When Nvidia’s stock closed at $208.27 on a Friday in late April, a figure briefly surpassed $5 trillion once more. The business had previously encountered this ceiling in October, slipped away from it during a tense winter, and is now fighting its way back. It’s difficult to avoid feeling that the figure’s ability to shock has diminished as you watch this play out. A few years ago, $5 trillion wasn’t associated with a company that produces chips that most people will never see, but rather with a national economy. The market hardly blinks as it scrolls by on a Friday afternoon.
Nvidia wasn’t even a major factor in the rally that got it there. Of all the companies, Intel—the one that was essentially written off in the AI debate—posted earnings that exceeded forecasts, and its stock shot up 24%, the highest single day since 1987. AMD increased by 14%. Qualcomm increased by 11%. Like a tide coming in, the entire semiconductor floor suddenly rose. Prior to earnings from the hyperscalers—Microsoft, Google, Meta, and Amazon—who collectively invested about $400 billion in AI infrastructure last year and don’t appear to have any intention of stopping, there is a feeling that investors weren’t so much picking winners as they were purchasing the entire concept of chips once more.
And yet. A distinct mood is remembered by anyone who kept an eye on things through December. The headlines about “AI fatigue” began to write themselves, the stock had fallen about 8% from its October highs, and fund managers were discreetly locking in gains. Perhaps that was just year-end rebalancing, the standard financial operations. However, it’s also possible that it was the market’s first sincere inquiry in a long time: what precisely are you paying for?
The price isn’t the intriguing change. It has to do with the nature of the demand. For two years, the narrative revolved around training—the massive, labor-intensive process of creating sizable language models, where Nvidia’s hegemony was virtually unassailable. Inference and the daily grind of actually running those models for millions of people are now the main topics of discussion.

Inference is more sensitive to cost. It is more vulnerable to competition, including AMD’s less expensive options and the custom silicon that businesses like Google are covertly producing internally to wean themselves off of third-party chips. A significant Nvidia client, Alphabet, has already revealed its own chips that will compete with Nvidia later this year. The experience of a supplier witnessing its largest purchasers begin constructing the product themselves is almost familiar.
During his keynote address at the GTC conference in San Jose back in March, Jensen Huang exuded the confidence of a man whose order book extends beyond $500 billion until 2026. The fundamentals are truly remarkable: gross margins are still close to 75%, and data center revenue alone reached $51.2 billion in a single quarter. These are not the figures of a troubled business.
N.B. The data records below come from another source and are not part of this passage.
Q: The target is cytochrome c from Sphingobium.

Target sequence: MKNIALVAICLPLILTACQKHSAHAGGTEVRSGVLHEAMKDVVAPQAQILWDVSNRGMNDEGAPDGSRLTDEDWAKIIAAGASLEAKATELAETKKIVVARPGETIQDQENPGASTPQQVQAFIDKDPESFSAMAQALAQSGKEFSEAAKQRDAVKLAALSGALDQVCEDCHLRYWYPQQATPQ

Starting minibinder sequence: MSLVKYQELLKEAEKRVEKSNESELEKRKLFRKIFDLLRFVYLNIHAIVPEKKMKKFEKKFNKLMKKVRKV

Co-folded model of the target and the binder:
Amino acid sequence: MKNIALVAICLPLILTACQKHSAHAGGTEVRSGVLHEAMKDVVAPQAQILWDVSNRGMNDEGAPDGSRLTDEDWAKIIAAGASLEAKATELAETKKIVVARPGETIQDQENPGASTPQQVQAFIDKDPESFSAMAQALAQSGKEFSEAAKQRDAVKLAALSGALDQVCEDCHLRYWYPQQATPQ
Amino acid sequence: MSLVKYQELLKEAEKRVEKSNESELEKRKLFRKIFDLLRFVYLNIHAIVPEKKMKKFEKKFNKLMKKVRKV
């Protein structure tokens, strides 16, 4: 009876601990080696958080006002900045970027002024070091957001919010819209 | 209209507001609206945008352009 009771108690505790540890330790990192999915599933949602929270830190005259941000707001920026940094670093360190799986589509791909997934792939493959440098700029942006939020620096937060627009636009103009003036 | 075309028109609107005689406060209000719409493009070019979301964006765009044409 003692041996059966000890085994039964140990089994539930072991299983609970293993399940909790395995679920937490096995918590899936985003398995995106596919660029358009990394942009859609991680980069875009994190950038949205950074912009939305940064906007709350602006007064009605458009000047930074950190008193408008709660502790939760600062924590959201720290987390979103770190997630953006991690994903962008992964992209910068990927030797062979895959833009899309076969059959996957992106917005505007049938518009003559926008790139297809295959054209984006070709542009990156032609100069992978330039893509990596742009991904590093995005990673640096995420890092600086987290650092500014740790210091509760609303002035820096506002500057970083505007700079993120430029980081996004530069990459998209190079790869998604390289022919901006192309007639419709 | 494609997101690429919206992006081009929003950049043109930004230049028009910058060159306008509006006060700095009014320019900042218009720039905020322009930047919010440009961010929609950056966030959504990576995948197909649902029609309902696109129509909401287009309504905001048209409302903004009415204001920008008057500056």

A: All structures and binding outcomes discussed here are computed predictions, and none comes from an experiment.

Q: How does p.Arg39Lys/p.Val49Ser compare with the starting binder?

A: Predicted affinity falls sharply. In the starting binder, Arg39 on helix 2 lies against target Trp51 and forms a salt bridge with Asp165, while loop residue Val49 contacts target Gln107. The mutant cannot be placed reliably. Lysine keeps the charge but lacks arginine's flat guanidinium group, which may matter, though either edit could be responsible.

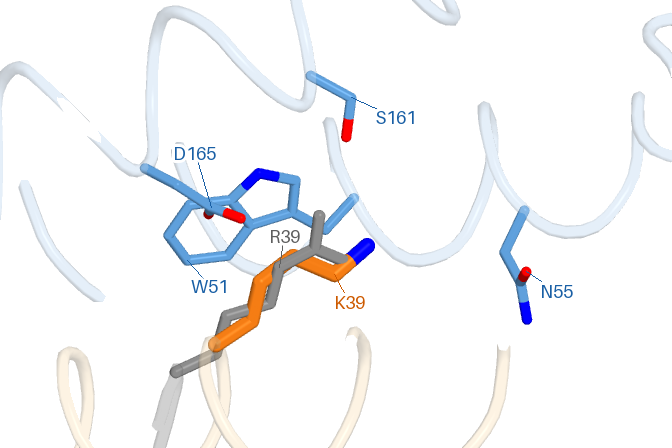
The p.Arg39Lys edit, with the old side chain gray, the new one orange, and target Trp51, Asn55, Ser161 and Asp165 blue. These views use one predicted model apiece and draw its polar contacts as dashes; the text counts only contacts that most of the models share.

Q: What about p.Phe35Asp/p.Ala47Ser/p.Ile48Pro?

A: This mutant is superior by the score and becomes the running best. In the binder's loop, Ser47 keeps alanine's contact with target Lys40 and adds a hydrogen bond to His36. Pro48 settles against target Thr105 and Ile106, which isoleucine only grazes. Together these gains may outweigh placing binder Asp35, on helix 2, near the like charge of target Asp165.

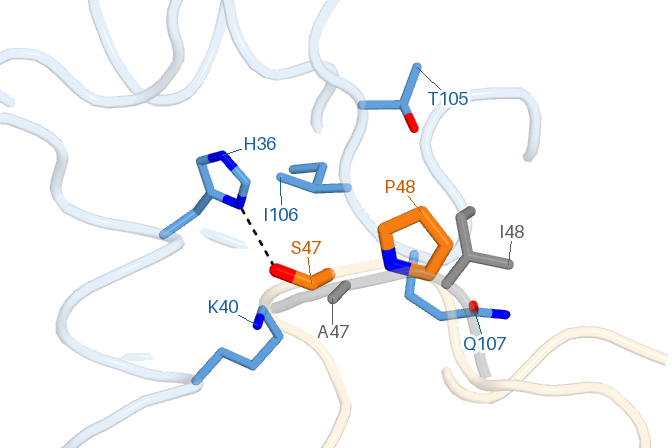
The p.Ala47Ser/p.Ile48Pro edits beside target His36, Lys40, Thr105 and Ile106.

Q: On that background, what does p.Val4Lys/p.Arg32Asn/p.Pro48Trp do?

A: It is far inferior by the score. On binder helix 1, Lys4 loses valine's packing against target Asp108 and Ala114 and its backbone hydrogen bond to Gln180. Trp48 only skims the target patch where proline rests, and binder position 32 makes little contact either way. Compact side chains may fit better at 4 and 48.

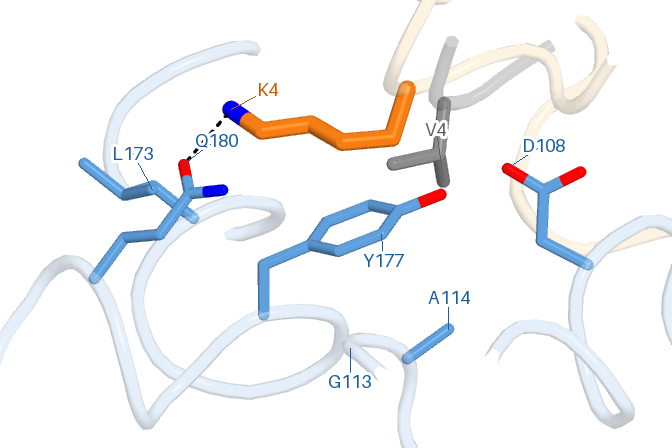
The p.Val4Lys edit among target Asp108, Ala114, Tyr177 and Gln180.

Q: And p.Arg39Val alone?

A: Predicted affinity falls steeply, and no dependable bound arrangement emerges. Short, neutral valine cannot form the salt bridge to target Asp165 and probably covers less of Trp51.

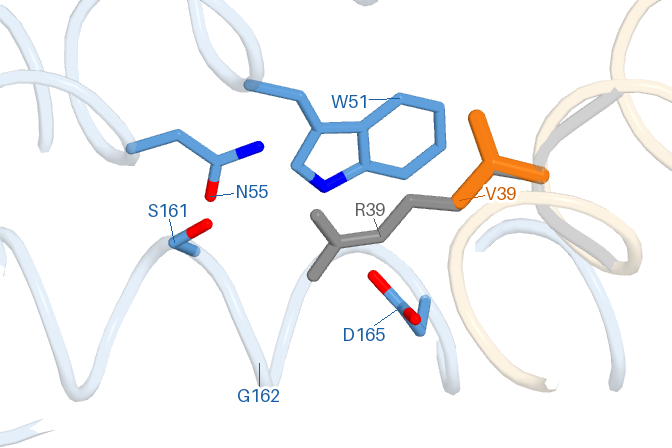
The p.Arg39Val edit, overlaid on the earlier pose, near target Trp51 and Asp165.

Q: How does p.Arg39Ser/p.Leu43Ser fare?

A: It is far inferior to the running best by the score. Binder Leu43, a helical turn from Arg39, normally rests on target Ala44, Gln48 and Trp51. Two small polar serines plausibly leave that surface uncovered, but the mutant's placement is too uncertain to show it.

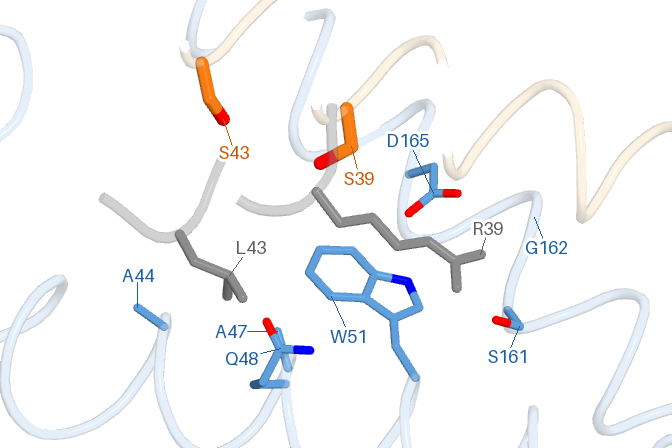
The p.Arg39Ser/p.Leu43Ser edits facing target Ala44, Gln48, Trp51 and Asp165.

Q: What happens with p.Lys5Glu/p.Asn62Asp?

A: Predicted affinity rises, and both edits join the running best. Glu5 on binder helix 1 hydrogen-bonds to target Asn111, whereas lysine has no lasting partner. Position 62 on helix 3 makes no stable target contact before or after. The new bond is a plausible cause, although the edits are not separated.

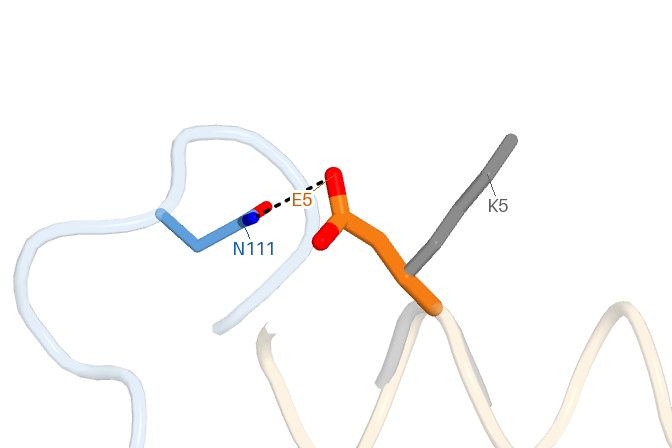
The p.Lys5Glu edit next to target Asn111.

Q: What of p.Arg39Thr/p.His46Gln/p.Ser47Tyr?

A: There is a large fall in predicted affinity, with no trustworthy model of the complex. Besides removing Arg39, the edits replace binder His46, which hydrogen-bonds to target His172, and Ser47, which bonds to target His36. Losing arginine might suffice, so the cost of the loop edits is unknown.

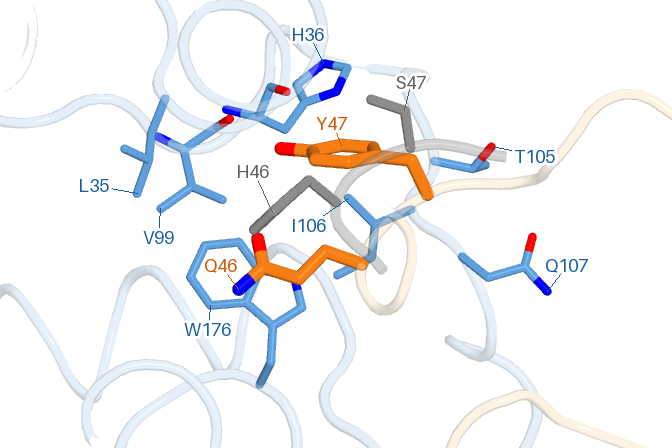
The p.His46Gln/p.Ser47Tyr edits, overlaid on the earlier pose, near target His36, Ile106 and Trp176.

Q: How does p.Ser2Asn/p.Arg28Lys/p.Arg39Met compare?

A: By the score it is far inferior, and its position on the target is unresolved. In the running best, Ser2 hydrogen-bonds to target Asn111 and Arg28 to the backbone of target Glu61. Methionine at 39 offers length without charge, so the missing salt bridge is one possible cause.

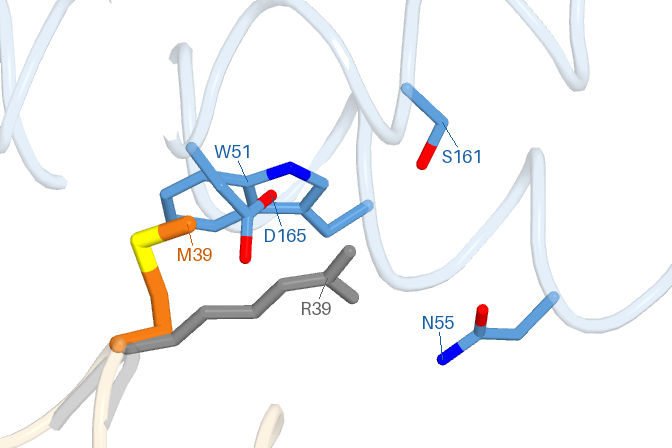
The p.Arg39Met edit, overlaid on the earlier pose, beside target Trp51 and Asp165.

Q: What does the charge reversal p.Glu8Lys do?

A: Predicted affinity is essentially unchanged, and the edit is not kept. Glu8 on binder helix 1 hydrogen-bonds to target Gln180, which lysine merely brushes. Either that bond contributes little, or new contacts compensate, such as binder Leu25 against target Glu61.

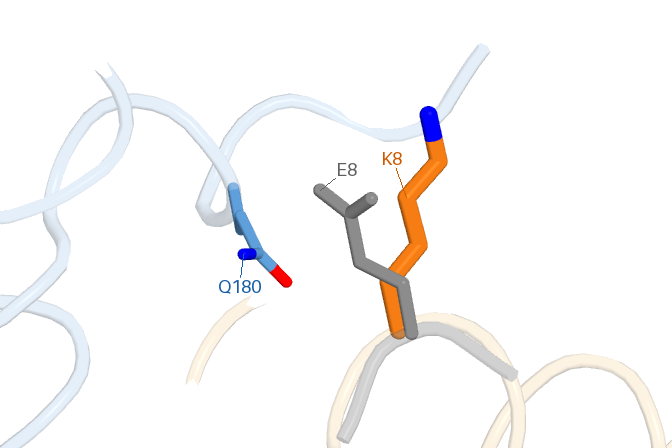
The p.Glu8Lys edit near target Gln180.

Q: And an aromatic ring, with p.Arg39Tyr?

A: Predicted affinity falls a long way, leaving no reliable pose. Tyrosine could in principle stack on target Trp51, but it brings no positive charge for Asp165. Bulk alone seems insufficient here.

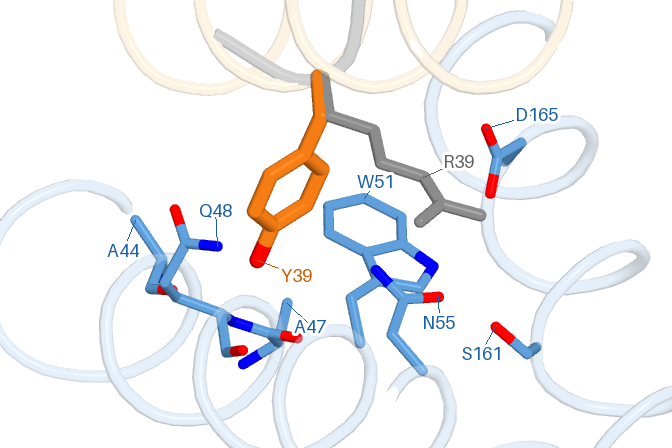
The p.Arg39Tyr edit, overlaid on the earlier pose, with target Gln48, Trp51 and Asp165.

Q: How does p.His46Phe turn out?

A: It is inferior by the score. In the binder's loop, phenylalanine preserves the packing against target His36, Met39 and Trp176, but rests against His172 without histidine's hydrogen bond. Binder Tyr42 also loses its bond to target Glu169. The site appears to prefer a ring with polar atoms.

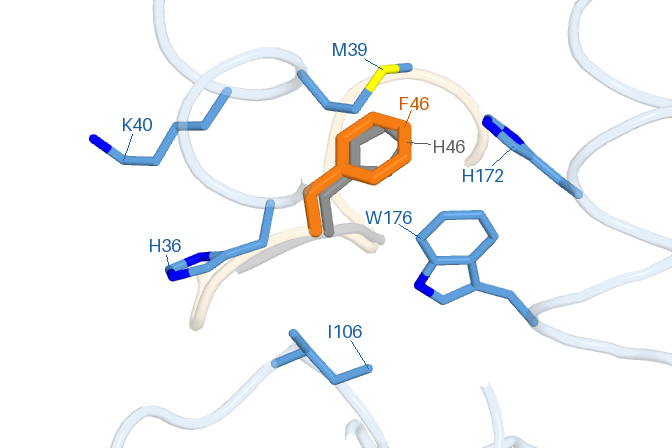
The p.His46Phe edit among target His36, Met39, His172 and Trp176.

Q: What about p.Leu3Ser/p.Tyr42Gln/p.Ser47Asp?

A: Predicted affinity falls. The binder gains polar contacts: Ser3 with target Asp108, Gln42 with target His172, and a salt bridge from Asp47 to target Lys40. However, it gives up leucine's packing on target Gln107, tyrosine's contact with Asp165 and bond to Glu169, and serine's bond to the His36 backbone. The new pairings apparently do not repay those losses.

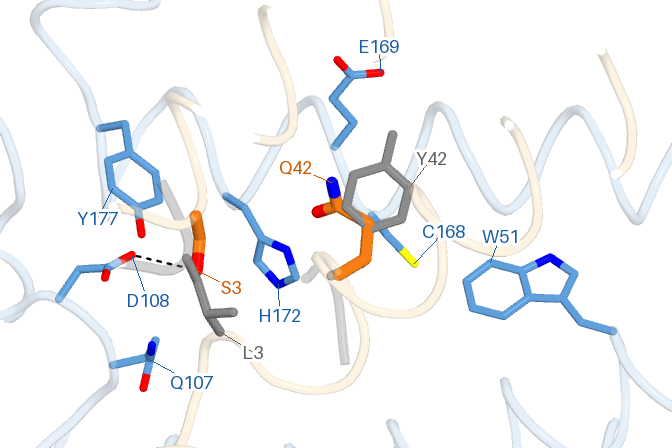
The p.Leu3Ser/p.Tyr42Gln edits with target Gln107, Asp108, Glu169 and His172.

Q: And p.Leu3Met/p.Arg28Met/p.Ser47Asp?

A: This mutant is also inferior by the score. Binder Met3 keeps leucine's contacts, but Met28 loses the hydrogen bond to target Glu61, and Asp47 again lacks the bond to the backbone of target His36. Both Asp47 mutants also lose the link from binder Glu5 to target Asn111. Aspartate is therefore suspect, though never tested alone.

However, there is a certain feeling associated with maturity, and this is beginning to feel that way. Spreadsheets and return-on-investment calculations are replacing desperate, FOMO-driven purchasing. The NVLink interconnect has drawn criticism from regulators, who openly question whether Nvidia’s ecosystem is a wall or a moat. Selling the Rubin architecture without cannibalizing Blackwell will be a challenging task, as it is already sampling.
Whether $5 trillion is a ceiling or merely a step is still up for debate. Before the skeptics stopped talking, Tesla endured years of skepticism. Nvidia might follow suit. However, it appears that the easy part, when everyone just believed, is coming to an end. It will take more time to earn what comes next.